___ Records for the exercise ___

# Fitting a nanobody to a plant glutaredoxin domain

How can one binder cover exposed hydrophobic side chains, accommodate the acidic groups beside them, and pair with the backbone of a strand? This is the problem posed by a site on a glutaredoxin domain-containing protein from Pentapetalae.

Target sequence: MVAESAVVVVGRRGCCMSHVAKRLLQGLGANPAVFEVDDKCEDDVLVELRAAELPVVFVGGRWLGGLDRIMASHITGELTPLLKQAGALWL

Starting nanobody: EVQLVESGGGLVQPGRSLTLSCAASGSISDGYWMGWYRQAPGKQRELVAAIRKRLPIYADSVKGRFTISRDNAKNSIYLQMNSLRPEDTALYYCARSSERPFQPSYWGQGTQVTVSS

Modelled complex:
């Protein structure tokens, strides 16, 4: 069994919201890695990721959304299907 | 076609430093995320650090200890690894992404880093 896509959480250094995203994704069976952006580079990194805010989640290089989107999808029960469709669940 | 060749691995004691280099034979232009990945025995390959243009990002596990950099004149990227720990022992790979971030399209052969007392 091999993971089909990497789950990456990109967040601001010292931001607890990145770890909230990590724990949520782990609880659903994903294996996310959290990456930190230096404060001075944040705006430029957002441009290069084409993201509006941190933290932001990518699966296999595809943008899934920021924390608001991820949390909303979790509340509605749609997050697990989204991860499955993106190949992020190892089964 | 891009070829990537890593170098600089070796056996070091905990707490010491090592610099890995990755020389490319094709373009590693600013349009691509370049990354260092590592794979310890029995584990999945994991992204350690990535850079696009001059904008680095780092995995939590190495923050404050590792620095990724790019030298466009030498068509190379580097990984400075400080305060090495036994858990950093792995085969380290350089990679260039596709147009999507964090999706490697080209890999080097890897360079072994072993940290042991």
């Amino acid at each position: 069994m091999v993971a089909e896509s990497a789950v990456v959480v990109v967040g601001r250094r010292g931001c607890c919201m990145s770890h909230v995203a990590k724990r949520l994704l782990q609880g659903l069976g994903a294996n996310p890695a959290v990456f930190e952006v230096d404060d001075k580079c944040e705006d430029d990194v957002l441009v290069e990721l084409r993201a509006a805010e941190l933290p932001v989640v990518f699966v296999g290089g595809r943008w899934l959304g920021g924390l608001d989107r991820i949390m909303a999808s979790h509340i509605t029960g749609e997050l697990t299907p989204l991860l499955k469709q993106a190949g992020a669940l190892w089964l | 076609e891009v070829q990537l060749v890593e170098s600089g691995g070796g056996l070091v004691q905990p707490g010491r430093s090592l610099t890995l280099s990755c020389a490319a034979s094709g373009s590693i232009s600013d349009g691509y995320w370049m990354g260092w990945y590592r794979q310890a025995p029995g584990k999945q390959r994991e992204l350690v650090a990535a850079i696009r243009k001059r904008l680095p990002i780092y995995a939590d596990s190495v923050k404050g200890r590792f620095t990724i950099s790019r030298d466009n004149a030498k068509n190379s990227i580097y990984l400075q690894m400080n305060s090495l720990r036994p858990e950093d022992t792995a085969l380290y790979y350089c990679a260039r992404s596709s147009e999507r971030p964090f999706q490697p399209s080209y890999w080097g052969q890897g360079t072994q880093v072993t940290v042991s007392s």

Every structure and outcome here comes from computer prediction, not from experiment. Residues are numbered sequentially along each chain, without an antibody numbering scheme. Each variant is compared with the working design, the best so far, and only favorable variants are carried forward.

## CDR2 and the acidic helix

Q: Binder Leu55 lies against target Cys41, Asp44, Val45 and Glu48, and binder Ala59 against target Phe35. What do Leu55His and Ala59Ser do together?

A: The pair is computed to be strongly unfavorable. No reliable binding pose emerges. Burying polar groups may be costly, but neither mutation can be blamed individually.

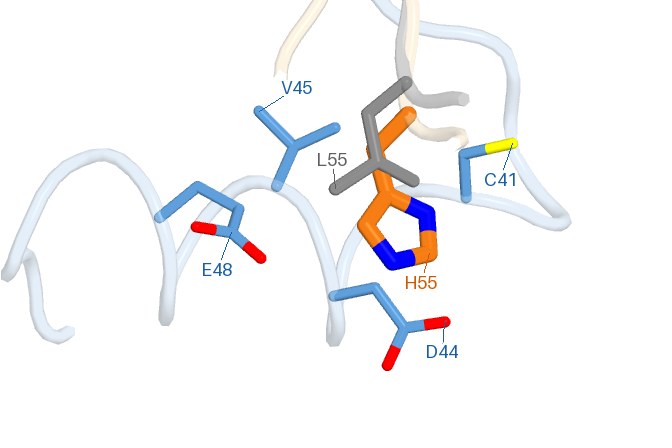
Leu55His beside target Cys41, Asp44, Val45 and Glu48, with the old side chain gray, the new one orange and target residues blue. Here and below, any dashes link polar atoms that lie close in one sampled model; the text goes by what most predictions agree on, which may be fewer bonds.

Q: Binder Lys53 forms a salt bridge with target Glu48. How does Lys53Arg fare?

___
___ Records for the exercise ___

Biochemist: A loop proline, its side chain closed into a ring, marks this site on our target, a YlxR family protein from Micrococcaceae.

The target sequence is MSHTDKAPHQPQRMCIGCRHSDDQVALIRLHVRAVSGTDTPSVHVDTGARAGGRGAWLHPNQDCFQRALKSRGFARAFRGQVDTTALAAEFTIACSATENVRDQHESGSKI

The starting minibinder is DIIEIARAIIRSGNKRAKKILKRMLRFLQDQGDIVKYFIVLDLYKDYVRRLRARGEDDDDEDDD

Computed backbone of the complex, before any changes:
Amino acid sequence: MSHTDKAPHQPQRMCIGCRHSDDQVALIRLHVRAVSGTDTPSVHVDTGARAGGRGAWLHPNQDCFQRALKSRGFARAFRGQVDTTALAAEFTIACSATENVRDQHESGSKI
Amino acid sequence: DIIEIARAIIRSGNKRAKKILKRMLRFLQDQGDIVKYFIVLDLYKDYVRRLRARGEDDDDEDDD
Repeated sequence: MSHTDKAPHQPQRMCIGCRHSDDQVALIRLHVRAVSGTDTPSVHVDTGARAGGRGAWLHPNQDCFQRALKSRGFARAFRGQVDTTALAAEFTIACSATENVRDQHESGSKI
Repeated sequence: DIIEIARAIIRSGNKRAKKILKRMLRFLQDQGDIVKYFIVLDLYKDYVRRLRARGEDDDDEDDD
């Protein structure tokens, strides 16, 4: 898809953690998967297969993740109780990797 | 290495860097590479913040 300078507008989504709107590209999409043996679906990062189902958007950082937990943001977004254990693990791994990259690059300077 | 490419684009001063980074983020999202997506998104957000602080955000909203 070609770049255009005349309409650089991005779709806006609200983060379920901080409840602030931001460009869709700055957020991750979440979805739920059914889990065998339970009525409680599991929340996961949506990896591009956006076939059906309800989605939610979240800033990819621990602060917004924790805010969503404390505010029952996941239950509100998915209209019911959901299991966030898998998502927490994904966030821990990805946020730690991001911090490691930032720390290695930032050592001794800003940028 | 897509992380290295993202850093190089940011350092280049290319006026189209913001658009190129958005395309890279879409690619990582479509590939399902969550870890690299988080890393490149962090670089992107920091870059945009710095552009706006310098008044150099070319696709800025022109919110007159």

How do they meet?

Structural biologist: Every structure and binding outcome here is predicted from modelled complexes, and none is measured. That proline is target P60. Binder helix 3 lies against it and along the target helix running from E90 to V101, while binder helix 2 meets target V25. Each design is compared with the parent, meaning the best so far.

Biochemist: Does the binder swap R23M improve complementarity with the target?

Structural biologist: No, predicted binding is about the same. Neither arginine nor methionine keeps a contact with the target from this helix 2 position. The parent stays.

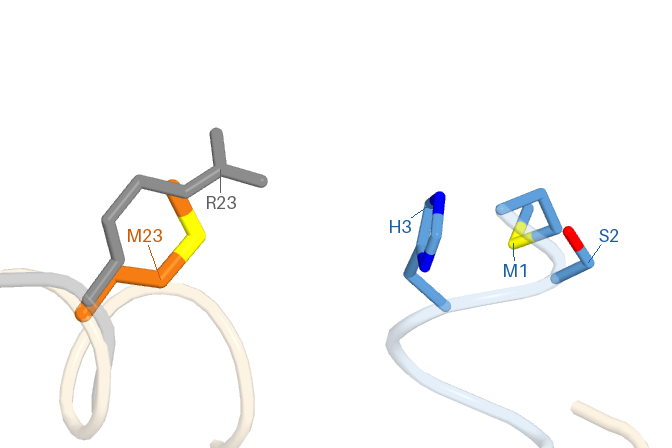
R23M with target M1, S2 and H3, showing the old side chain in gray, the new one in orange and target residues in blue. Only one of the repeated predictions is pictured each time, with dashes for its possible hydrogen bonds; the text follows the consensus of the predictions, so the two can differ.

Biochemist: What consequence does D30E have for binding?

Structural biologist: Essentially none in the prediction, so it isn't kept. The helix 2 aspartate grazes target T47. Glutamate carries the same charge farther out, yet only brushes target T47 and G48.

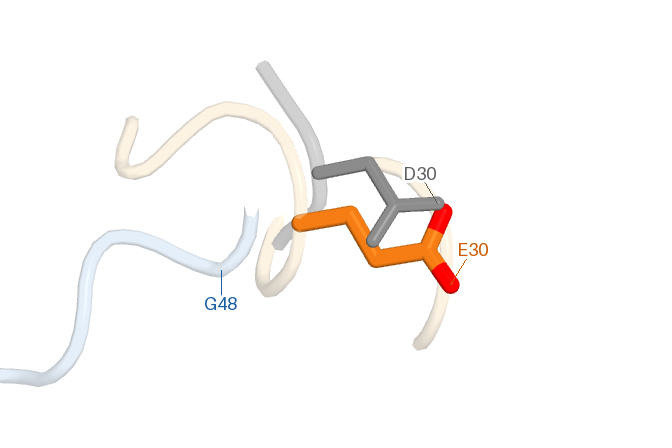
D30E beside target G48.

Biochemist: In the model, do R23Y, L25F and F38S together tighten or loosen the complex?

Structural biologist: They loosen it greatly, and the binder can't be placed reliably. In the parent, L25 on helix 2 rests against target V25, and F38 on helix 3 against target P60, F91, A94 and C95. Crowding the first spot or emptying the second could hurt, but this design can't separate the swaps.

___

_Task goal_.
Copy out every line of the records that the string "lies" appears in.

_Reply_.
Q: Binder Leu55 lies against target Cys41, Asp44, Val45 and Glu48, and binder Ala59 against target Phe35. What do Leu55His and Ala59Ser do together?
Structural biologist: Every structure and binding outcome here is predicted from modelled complexes, and none is measured. That proline is target P60. Binder helix 3 lies against it and along the target helix running from E90 to V101, while binder helix 2 meets target V25. Each design is compared with the parent, meaning the best so far.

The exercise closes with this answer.